Your instructions:
All entries below need to be written out exactly, but without their pictures.

#### Dataset content ####

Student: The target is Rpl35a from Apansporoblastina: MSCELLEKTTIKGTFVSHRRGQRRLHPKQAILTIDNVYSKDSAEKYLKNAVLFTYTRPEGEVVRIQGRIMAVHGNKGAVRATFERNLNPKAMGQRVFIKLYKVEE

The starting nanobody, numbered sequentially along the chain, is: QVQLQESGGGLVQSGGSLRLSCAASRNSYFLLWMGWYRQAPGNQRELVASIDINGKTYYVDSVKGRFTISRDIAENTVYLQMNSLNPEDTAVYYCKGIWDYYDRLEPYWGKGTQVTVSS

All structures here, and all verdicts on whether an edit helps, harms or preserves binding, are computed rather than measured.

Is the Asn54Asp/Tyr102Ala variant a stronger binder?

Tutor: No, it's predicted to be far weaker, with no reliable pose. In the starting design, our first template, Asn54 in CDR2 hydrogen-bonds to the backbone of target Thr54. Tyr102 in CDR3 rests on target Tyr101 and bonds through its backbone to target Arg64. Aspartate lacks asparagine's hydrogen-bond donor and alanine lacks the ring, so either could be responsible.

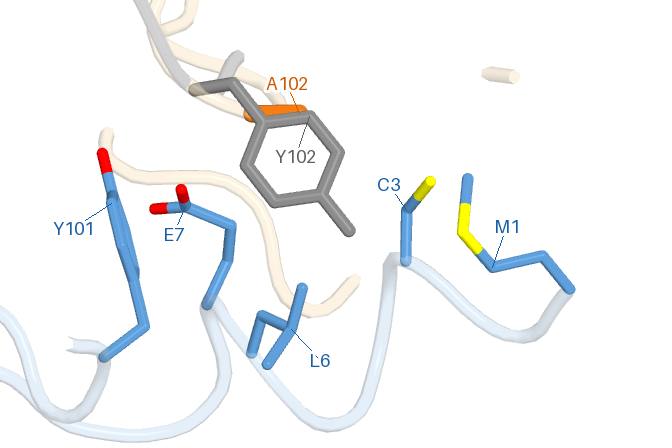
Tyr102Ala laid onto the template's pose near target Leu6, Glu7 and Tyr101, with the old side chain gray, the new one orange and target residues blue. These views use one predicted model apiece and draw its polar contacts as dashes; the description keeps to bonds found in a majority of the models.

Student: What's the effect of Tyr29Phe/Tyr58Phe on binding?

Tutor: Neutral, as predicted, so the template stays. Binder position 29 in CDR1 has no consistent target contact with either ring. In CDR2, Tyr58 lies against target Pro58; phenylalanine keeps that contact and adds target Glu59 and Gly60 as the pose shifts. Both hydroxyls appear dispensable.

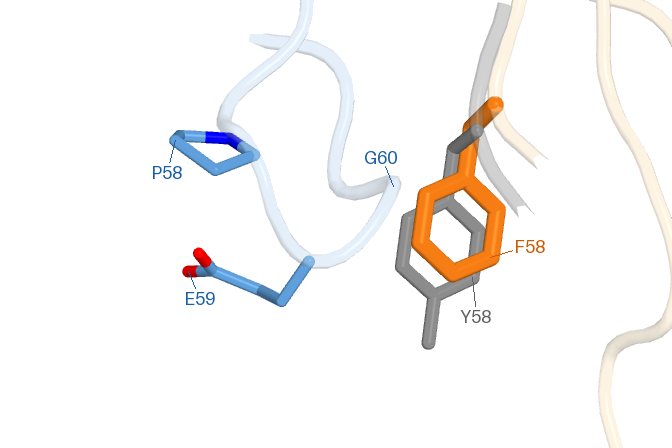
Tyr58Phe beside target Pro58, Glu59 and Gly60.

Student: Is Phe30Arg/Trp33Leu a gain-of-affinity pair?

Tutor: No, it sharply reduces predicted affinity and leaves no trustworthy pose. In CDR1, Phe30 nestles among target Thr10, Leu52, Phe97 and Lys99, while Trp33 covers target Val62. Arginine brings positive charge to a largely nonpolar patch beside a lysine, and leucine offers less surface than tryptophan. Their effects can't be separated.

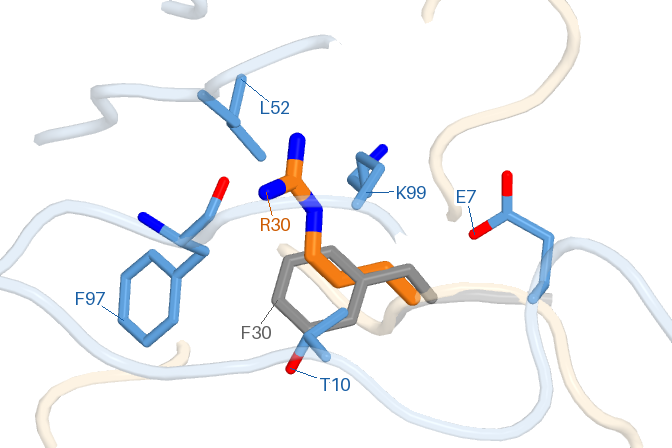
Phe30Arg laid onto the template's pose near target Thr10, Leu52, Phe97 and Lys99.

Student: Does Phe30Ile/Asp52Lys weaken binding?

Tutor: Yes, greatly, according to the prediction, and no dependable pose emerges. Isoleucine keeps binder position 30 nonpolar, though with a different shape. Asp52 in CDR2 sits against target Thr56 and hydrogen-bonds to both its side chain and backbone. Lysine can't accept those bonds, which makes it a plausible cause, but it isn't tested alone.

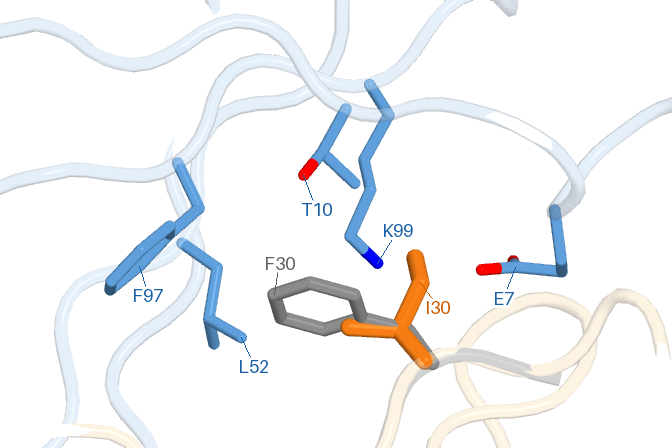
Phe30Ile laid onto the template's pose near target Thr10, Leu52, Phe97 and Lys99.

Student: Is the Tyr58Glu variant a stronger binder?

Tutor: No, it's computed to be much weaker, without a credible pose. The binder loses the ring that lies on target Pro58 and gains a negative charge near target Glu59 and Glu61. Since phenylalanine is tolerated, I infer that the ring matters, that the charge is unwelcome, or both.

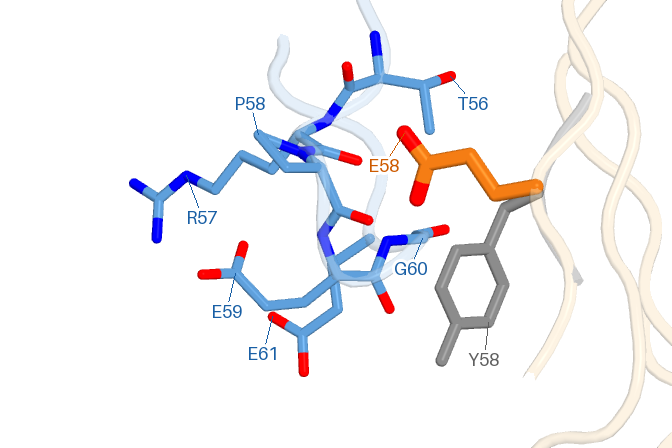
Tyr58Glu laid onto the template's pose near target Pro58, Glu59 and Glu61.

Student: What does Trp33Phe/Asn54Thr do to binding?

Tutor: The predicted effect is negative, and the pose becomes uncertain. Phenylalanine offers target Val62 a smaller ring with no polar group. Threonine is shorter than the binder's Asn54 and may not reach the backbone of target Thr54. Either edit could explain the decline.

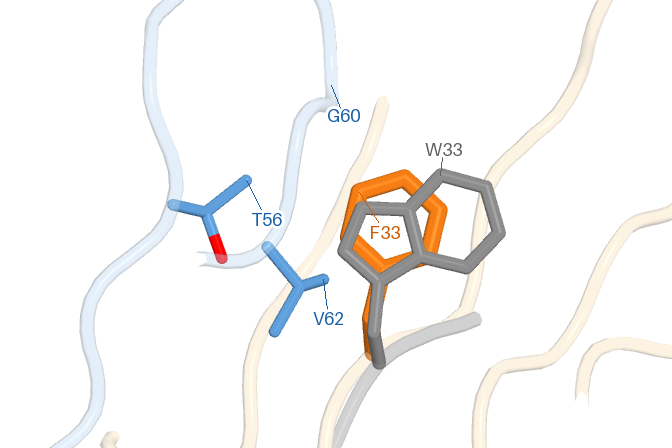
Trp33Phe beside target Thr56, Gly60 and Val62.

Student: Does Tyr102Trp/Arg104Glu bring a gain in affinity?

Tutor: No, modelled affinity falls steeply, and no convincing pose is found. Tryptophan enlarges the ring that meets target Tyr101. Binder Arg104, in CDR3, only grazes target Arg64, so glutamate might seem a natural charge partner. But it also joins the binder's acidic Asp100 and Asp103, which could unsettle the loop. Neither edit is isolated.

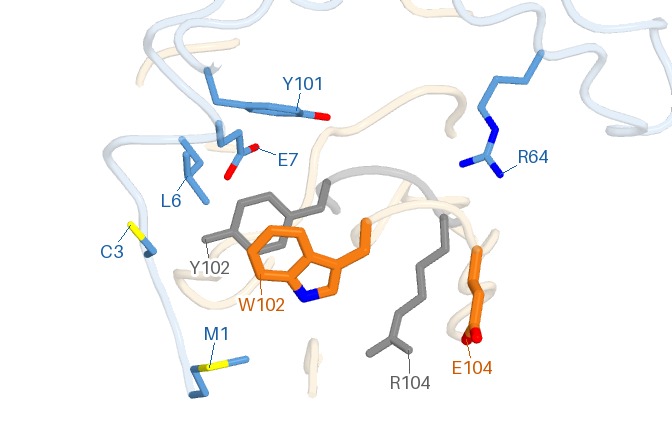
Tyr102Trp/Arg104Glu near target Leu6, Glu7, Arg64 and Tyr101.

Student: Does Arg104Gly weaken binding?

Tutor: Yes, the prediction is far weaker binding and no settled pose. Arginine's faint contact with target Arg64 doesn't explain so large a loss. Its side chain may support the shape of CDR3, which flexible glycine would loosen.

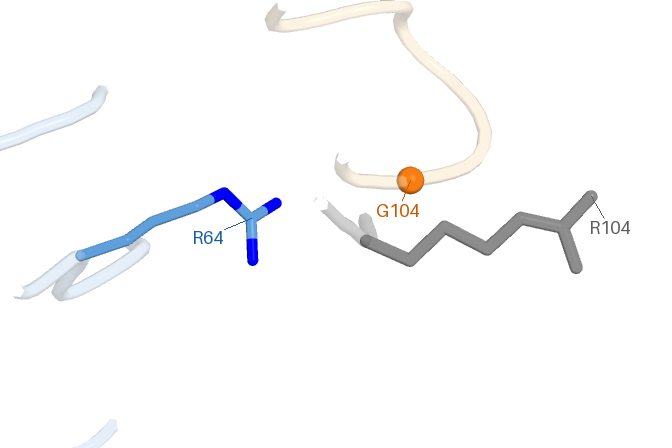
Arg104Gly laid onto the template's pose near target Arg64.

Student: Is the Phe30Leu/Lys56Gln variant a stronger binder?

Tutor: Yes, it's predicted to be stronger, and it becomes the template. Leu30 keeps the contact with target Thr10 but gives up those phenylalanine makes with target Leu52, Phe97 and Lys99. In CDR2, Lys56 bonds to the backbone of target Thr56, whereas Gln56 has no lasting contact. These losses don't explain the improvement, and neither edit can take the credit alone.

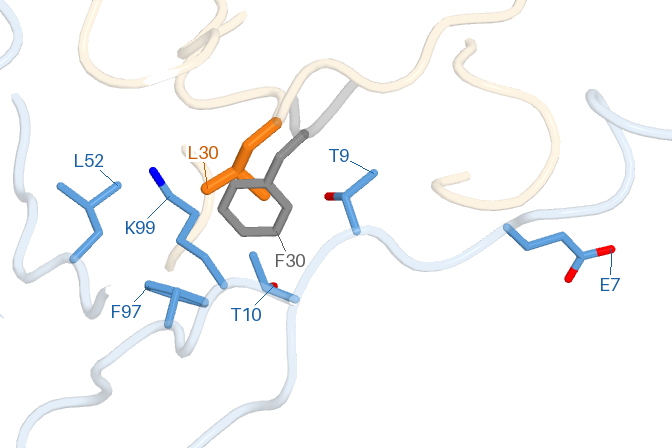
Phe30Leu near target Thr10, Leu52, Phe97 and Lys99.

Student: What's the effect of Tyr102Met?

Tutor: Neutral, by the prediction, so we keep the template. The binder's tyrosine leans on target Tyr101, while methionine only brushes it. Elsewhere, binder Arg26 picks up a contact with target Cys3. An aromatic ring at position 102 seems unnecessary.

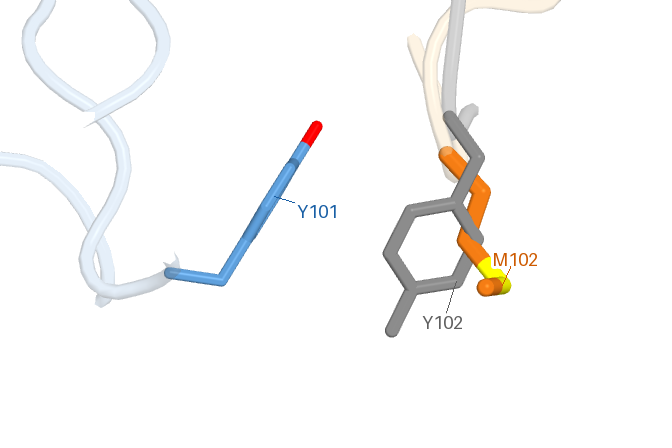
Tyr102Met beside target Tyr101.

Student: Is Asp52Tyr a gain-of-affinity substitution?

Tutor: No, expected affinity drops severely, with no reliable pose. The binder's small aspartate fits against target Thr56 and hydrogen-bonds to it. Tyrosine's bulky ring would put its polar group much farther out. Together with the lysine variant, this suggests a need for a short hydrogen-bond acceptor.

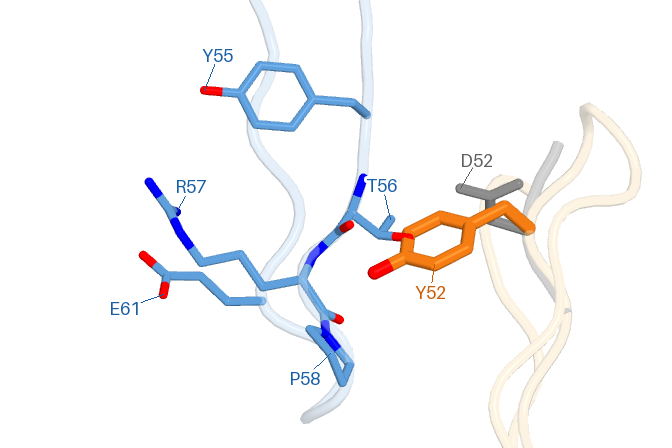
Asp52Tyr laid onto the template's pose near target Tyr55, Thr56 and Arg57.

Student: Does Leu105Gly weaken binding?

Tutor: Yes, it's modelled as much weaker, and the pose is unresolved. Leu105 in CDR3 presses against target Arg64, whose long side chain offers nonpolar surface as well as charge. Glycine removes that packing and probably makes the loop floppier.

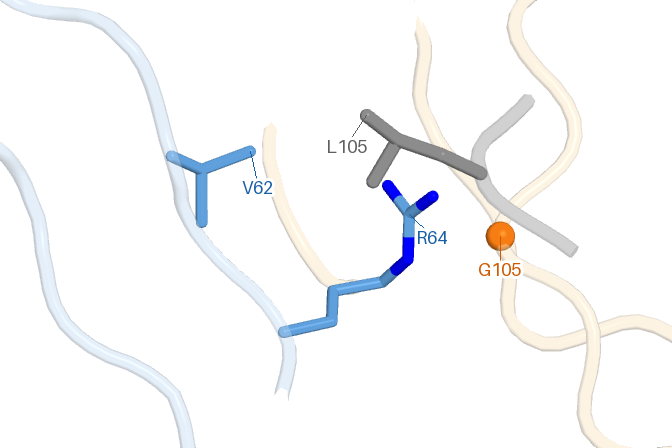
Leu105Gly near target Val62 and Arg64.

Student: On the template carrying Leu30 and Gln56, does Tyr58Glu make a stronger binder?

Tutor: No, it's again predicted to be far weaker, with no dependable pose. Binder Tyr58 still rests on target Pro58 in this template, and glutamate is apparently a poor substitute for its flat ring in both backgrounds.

####

Solved problem:
Student: The target is Rpl35a from Apansporoblastina: MSCELLEKTTIKGTFVSHRRGQRRLHPKQAILTIDNVYSKDSAEKYLKNAVLFTYTRPEGEVVRIQGRIMAVHGNKGAVRATFERNLNPKAMGQRVFIKLYKVEE

The starting nanobody, numbered sequentially along the chain, is: QVQLQESGGGLVQSGGSLRLSCAASRNSYFLLWMGWYRQAPGNQRELVASIDINGKTYYVDSVKGRFTISRDIAENTVYLQMNSLNPEDTAVYYCKGIWDYYDRLEPYWGKGTQVTVSS

All structures here, and all verdicts on whether an edit helps, harms or preserves binding, are computed rather than measured.

Is the Asn54Asp/Tyr102Ala variant a stronger binder?

Tutor: No, it's predicted to be far weaker, with no reliable pose. In the starting design, our first template, Asn54 in CDR2 hydrogen-bonds to the backbone of target Thr54. Tyr102 in CDR3 rests on target Tyr101 and bonds through its backbone to target Arg64. Aspartate lacks asparagine's hydrogen-bond donor and alanine lacks the ring, so either could be responsible.

Tyr102Ala laid onto the template's pose near target Leu6, Glu7 and Tyr101, with the old side chain gray, the new one orange and target residues blue. These views use one predicted model apiece and draw its polar contacts as dashes; the description keeps to bonds found in a majority of the models.

Student: What's the effect of Tyr29Phe/Tyr58Phe on binding?

Tutor: Neutral, as predicted, so the template stays. Binder position 29 in CDR1 has no consistent target contact with either ring. In CDR2, Tyr58 lies against target Pro58; phenylalanine keeps that contact and adds target Glu59 and Gly60 as the pose shifts. Both hydroxyls appear dispensable.

Tyr58Phe beside target Pro58, Glu59 and Gly60.

Student: Is Phe30Arg/Trp33Leu a gain-of-affinity pair?

Tutor: No, it sharply reduces predicted affinity and leaves no trustworthy pose. In CDR1, Phe30 nestles among target Thr10, Leu52, Phe97 and Lys99, while Trp33 covers target Val62. Arginine brings positive charge to a largely nonpolar patch beside a lysine, and leucine offers less surface than tryptophan. Their effects can't be separated.

Phe30Arg laid onto the template's pose near target Thr10, Leu52, Phe97 and Lys99.

Student: Does Phe30Ile/Asp52Lys weaken binding?

Tutor: Yes, greatly, according to the prediction, and no dependable pose emerges. Isoleucine keeps binder position 30 nonpolar, though with a different shape. Asp52 in CDR2 sits against target Thr56 and hydrogen-bonds to both its side chain and backbone. Lysine can't accept those bonds, which makes it a plausible cause, but it isn't tested alone.

Phe30Ile laid onto the template's pose near target Thr10, Leu52, Phe97 and Lys99.

Student: Is the Tyr58Glu variant a stronger binder?

Tutor: No, it's computed to be much weaker, without a credible pose. The binder loses the ring that lies on target Pro58 and gains a negative charge near target Glu59 and Glu61. Since phenylalanine is tolerated, I infer that the ring matters, that the charge is unwelcome, or both.

Tyr58Glu laid onto the template's pose near target Pro58, Glu59 and Glu61.

Student: What does Trp33Phe/Asn54Thr do to binding?

Tutor: The predicted effect is negative, and the pose becomes uncertain. Phenylalanine offers target Val62 a smaller ring with no polar group. Threonine is shorter than the binder's Asn54 and may not reach the backbone of target Thr54. Either edit could explain the decline.

Trp33Phe beside target Thr56, Gly60 and Val62.

Student: Does Tyr102Trp/Arg104Glu bring a gain in affinity?

Tutor: No, modelled affinity falls steeply, and no convincing pose is found. Tryptophan enlarges the ring that meets target Tyr101. Binder Arg104, in CDR3, only grazes target Arg64, so glutamate might seem a natural charge partner. But it also joins the binder's acidic Asp100 and Asp103, which could unsettle the loop. Neither edit is isolated.

Tyr102Trp/Arg104Glu near target Leu6, Glu7, Arg64 and Tyr101.

Student: Does Arg104Gly weaken binding?

Tutor: Yes, the prediction is far weaker binding and no settled pose. Arginine's faint contact with target Arg64 doesn't explain so large a loss. Its side chain may support the shape of CDR3, which flexible glycine would loosen.

Arg104Gly laid onto the template's pose near target Arg64.

Student: Is the Phe30Leu/Lys56Gln variant a stronger binder?

Tutor: Yes, it's predicted to be stronger, and it becomes the template. Leu30 keeps the contact with target Thr10 but gives up those phenylalanine makes with target Leu52, Phe97 and Lys99. In CDR2, Lys56 bonds to the backbone of target Thr56, whereas Gln56 has no lasting contact. These losses don't explain the improvement, and neither edit can take the credit alone.

Phe30Leu near target Thr10, Leu52, Phe97 and Lys99.

Student: What's the effect of Tyr102Met?

Tutor: Neutral, by the prediction, so we keep the template. The binder's tyrosine leans on target Tyr101, while methionine only brushes it. Elsewhere, binder Arg26 picks up a contact with target Cys3. An aromatic ring at position 102 seems unnecessary.

Tyr102Met beside target Tyr101.

Student: Is Asp52Tyr a gain-of-affinity substitution?

Tutor: No, expected affinity drops severely, with no reliable pose. The binder's small aspartate fits against target Thr56 and hydrogen-bonds to it. Tyrosine's bulky ring would put its polar group much farther out. Together with the lysine variant, this suggests a need for a short hydrogen-bond acceptor.

Asp52Tyr laid onto the template's pose near target Tyr55, Thr56 and Arg57.

Student: Does Leu105Gly weaken binding?

Tutor: Yes, it's modelled as much weaker, and the pose is unresolved. Leu105 in CDR3 presses against target Arg64, whose long side chain offers nonpolar surface as well as charge. Glycine removes that packing and probably makes the loop floppier.

Leu105Gly near target Val62 and Arg64.

Student: On the template carrying Leu30 and Gln56, does Tyr58Glu make a stronger binder?

Tutor: No, it's again predicted to be far weaker, with no dependable pose. Binder Tyr58 still rests on target Pro58 in this template, and glutamate is apparently a poor substitute for its flat ring in both backgrounds.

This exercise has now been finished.